WORK TASK
Take every line containing "MSKSKSKSKKKLSKSEKEPKLKRLAKKVPKFLKFFDKNKPSEEIIEKILRALINAIEEVLDDGSVD" out of the records.

Entries taken from a collection
..............................
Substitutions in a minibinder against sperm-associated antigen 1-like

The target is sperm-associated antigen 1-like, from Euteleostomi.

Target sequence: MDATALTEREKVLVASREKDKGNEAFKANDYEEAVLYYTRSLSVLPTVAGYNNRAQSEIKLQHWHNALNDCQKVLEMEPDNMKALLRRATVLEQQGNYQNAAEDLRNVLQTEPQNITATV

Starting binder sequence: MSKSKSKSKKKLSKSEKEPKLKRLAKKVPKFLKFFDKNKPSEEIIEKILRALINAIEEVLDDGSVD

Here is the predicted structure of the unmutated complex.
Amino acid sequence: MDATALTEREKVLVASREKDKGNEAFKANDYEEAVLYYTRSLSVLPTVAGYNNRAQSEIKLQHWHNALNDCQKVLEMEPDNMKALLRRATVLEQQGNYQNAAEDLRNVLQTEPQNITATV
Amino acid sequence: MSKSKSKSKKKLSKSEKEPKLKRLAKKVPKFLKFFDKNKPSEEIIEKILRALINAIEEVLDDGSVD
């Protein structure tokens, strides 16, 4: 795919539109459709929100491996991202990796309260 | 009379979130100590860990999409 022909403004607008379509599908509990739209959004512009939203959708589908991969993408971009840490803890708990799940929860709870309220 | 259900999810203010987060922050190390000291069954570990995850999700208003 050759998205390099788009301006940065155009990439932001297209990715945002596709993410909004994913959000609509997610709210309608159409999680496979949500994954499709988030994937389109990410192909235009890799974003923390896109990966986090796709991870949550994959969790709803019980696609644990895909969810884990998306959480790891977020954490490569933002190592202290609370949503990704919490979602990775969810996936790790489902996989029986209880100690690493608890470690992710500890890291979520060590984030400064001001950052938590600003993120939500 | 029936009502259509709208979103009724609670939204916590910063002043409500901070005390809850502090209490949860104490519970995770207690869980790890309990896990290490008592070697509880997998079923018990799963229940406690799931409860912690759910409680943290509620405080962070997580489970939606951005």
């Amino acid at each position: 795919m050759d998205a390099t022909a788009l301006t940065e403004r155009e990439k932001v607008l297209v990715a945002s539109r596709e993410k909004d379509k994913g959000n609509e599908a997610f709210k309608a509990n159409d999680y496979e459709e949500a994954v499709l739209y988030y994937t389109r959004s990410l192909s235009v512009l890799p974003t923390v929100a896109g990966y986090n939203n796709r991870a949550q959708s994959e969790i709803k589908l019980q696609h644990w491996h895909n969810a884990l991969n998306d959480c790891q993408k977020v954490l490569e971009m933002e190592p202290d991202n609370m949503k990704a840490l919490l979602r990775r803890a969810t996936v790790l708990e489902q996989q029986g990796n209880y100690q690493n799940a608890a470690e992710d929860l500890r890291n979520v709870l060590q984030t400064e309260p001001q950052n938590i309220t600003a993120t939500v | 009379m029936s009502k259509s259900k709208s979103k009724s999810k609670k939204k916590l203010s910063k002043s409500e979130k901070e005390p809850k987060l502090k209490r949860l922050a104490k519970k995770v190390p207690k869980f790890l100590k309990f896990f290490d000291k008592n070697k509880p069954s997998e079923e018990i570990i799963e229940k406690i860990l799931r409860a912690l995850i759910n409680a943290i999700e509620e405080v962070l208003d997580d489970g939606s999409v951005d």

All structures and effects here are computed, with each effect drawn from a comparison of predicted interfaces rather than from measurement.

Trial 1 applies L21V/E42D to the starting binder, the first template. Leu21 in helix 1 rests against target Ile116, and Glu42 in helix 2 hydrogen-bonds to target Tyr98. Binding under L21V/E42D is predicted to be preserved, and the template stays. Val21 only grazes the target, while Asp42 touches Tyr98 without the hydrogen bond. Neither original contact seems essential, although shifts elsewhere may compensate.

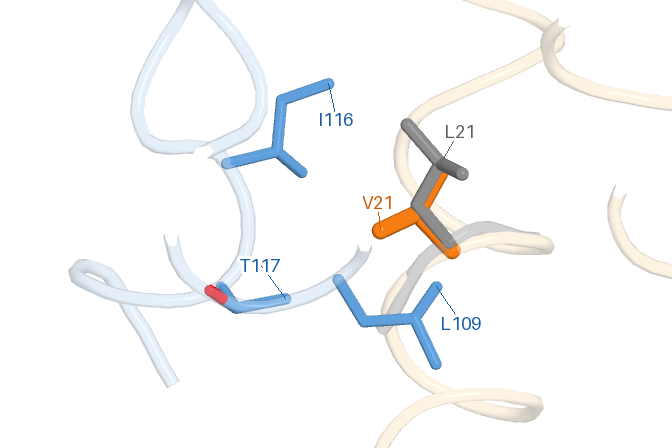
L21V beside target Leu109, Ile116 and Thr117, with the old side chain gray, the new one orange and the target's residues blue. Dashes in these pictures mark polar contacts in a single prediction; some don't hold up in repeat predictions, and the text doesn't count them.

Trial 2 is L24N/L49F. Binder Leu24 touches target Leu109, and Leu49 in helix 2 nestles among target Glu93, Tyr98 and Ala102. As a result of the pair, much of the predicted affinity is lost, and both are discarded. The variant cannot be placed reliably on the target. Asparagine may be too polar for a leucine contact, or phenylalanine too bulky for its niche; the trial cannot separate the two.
..............................
FINAL ANSWER
Starting binder sequence: MSKSKSKSKKKLSKSEKEPKLKRLAKKVPKFLKFFDKNKPSEEIIEKILRALINAIEEVLDDGSVD
Amino acid sequence: MSKSKSKSKKKLSKSEKEPKLKRLAKKVPKFLKFFDKNKPSEEIIEKILRALINAIEEVLDDGSVD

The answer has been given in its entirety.